== Segment start ==

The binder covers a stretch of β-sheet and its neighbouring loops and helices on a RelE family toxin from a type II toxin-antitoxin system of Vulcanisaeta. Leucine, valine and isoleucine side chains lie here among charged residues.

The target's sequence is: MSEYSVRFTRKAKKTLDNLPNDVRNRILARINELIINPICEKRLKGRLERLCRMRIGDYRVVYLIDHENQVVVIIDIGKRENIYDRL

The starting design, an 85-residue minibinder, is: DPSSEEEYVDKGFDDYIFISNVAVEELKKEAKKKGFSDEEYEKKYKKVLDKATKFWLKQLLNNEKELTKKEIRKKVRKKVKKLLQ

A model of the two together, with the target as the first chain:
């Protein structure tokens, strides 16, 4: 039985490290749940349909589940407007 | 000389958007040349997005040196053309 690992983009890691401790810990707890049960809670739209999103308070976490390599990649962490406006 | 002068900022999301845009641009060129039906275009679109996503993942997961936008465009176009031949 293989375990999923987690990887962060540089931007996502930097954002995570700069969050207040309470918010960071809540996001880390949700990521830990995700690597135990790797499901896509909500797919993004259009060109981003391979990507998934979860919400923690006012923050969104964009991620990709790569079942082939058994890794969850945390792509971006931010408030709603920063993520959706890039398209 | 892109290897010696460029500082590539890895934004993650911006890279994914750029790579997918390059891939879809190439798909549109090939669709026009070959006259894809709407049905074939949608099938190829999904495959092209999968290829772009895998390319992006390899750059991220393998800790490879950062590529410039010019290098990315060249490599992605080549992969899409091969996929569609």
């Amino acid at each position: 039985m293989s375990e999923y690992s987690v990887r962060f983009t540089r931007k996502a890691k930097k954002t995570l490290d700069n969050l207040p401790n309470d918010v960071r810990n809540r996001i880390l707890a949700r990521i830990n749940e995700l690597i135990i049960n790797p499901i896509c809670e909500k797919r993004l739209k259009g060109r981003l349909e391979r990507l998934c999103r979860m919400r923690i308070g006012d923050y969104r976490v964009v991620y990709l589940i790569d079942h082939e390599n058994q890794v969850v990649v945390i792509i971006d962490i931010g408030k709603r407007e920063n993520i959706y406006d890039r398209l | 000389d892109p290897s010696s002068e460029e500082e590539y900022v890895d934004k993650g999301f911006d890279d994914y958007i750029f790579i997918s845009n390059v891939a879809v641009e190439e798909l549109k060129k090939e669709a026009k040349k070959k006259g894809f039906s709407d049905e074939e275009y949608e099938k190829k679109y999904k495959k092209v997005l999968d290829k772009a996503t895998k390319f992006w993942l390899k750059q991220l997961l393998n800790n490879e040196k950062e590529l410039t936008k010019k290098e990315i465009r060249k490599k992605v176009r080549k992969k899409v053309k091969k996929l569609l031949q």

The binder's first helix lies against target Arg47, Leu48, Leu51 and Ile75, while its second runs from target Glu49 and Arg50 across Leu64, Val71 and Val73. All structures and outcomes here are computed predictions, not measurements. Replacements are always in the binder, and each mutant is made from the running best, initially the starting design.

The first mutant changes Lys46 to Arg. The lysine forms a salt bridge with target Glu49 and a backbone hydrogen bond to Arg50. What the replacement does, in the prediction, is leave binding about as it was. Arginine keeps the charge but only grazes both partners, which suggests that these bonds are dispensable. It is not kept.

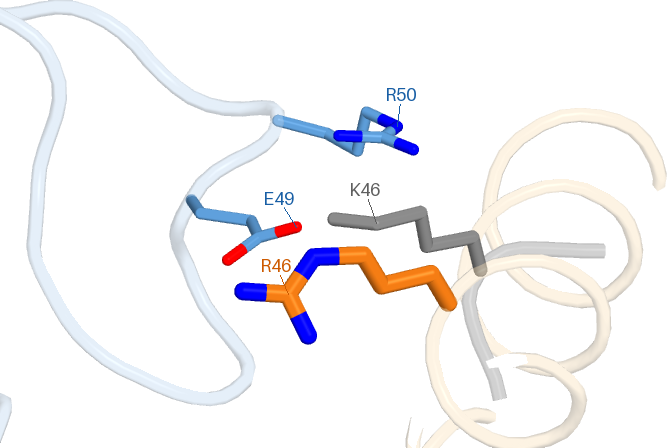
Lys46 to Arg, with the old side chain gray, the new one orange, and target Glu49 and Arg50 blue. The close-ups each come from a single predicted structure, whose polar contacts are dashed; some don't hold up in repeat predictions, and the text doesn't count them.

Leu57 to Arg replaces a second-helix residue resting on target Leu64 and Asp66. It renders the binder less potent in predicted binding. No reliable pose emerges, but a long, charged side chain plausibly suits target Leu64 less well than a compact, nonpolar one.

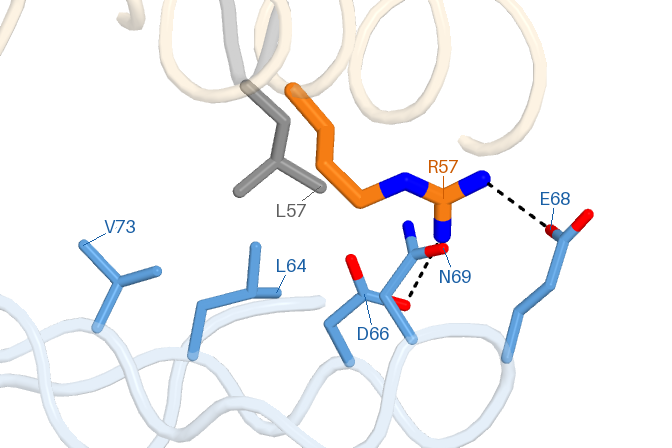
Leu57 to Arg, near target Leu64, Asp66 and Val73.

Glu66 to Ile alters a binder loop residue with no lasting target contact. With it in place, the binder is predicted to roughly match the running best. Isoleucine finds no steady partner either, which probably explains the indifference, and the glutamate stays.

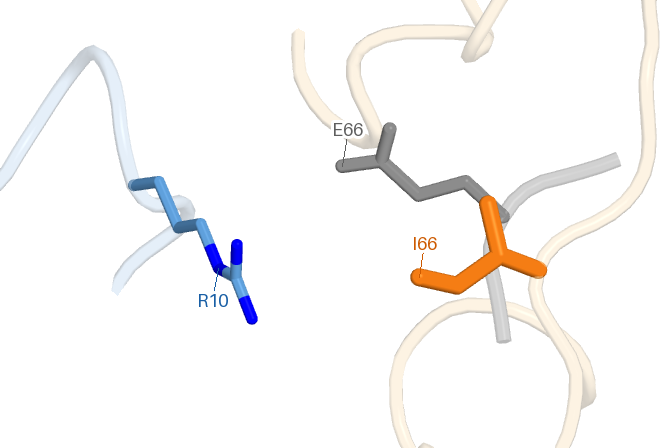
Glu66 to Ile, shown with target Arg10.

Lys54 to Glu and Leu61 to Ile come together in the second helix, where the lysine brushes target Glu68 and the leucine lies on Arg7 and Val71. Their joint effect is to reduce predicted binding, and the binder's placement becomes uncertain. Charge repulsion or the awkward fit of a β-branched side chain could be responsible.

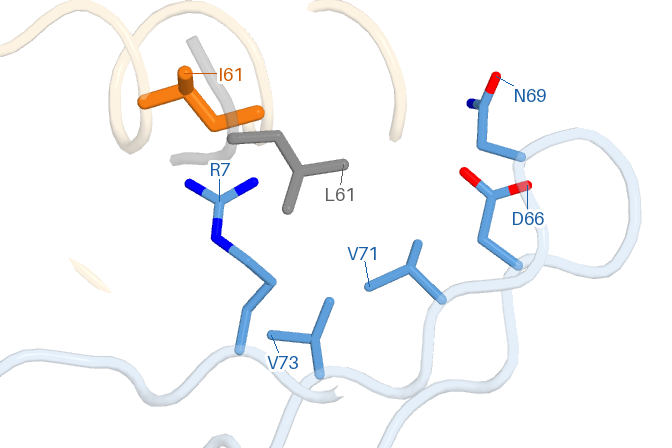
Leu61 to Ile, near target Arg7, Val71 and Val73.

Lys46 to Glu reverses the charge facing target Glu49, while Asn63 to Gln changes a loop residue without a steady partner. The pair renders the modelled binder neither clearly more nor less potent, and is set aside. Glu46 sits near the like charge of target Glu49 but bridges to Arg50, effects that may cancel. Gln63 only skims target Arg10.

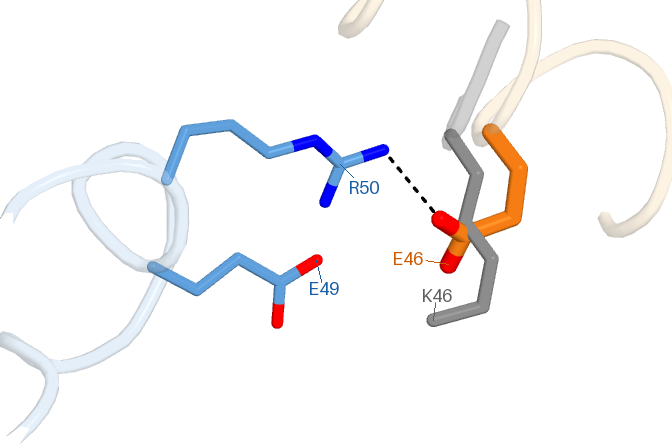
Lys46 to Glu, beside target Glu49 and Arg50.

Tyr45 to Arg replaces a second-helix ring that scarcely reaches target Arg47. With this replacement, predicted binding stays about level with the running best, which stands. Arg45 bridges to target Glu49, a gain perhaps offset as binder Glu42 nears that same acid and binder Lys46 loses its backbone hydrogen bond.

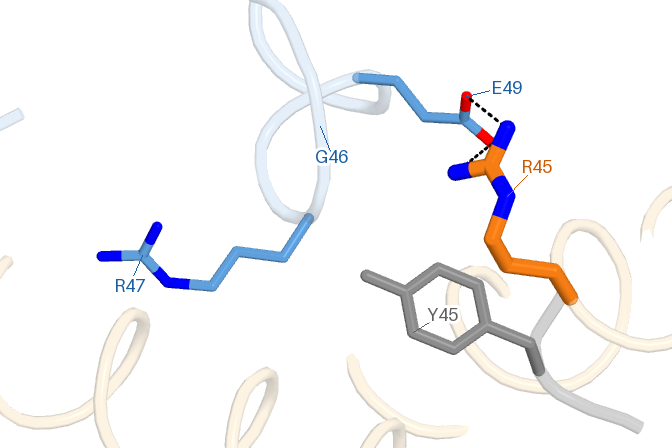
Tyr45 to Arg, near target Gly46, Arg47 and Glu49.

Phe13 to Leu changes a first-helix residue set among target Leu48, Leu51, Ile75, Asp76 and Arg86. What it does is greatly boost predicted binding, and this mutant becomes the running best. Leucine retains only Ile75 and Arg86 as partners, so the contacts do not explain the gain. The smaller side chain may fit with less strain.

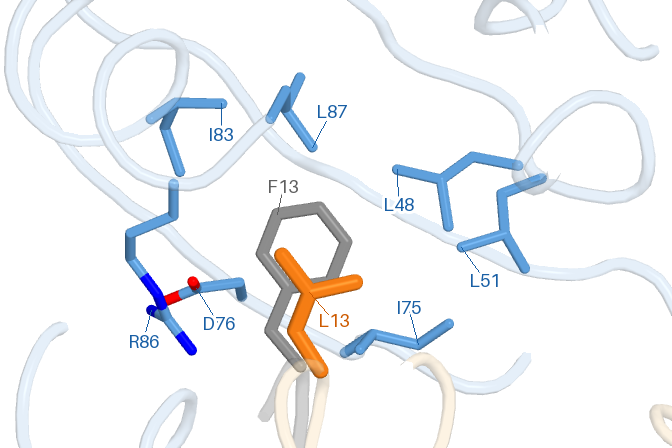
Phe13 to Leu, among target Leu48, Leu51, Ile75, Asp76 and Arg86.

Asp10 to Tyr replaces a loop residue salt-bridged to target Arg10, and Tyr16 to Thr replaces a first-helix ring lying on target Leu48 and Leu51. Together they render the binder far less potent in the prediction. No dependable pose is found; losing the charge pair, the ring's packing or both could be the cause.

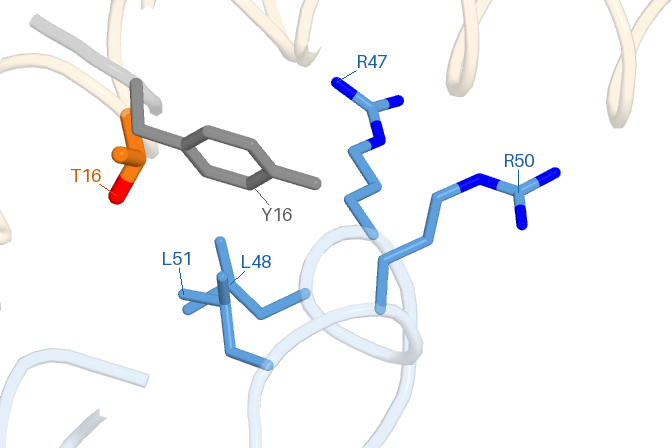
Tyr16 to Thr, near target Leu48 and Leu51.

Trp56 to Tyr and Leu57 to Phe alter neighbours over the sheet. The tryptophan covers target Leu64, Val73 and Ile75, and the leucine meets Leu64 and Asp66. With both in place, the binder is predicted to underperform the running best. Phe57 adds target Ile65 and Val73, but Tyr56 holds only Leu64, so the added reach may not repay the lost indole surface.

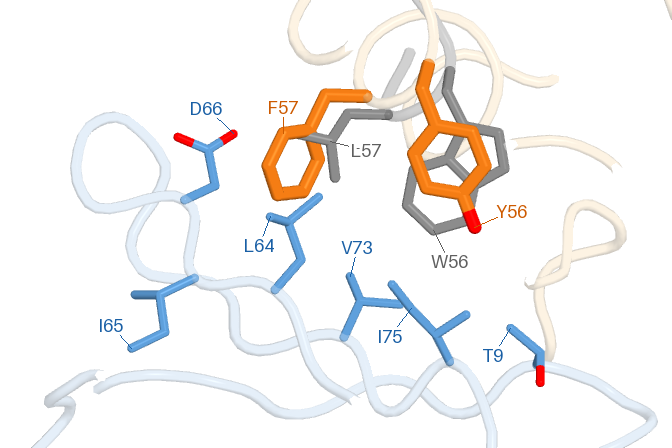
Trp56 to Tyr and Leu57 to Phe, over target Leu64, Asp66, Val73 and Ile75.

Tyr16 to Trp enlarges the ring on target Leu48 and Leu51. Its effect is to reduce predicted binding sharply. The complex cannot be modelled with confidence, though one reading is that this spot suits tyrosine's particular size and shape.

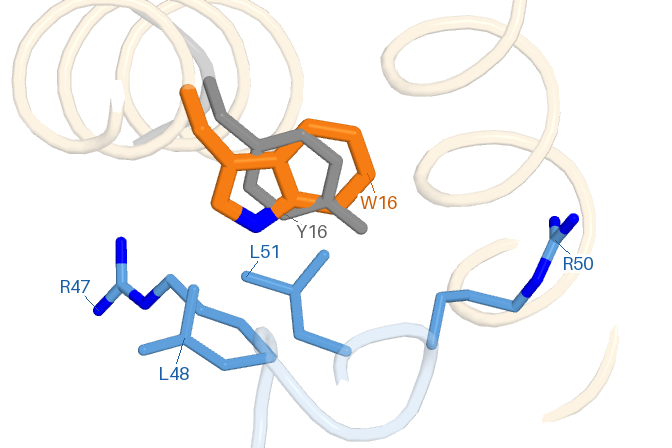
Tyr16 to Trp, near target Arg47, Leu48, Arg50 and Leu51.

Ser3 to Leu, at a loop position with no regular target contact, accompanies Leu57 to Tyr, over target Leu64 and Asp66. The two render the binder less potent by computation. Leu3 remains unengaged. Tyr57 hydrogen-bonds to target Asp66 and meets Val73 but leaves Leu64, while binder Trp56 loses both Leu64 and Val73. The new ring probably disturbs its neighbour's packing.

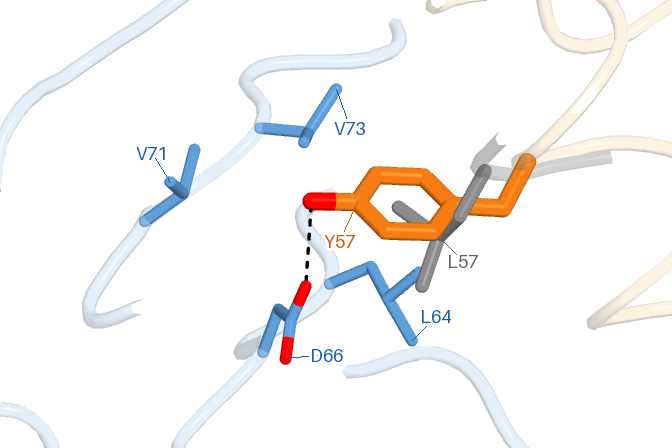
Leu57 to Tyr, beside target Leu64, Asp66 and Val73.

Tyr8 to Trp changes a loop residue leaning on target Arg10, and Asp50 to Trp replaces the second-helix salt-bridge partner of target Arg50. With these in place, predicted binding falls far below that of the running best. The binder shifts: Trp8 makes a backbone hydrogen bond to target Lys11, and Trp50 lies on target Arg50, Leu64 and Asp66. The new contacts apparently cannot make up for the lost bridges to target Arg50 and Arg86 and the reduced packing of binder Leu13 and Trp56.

== Segment end ==

## What the exercise asks
Repeat, word for word, the lines of the material above from the one holding "Lys46 to Arg, with" through the one holding "Leu57 to Arg, near". Leave out pictures.

## Final answer
Lys46 to Arg, with the old side chain gray, the new one orange, and target Glu49 and Arg50 blue. The close-ups each come from a single predicted structure, whose polar contacts are dashed; some don't hold up in repeat predictions, and the text doesn't count them.

Leu57 to Arg replaces a second-helix residue resting on target Leu64 and Asp66. It renders the binder less potent in predicted binding. No reliable pose emerges, but a long, charged side chain plausibly suits target Leu64 less well than a compact, nonpolar one.

Leu57 to Arg, near target Leu64, Asp66 and Val73.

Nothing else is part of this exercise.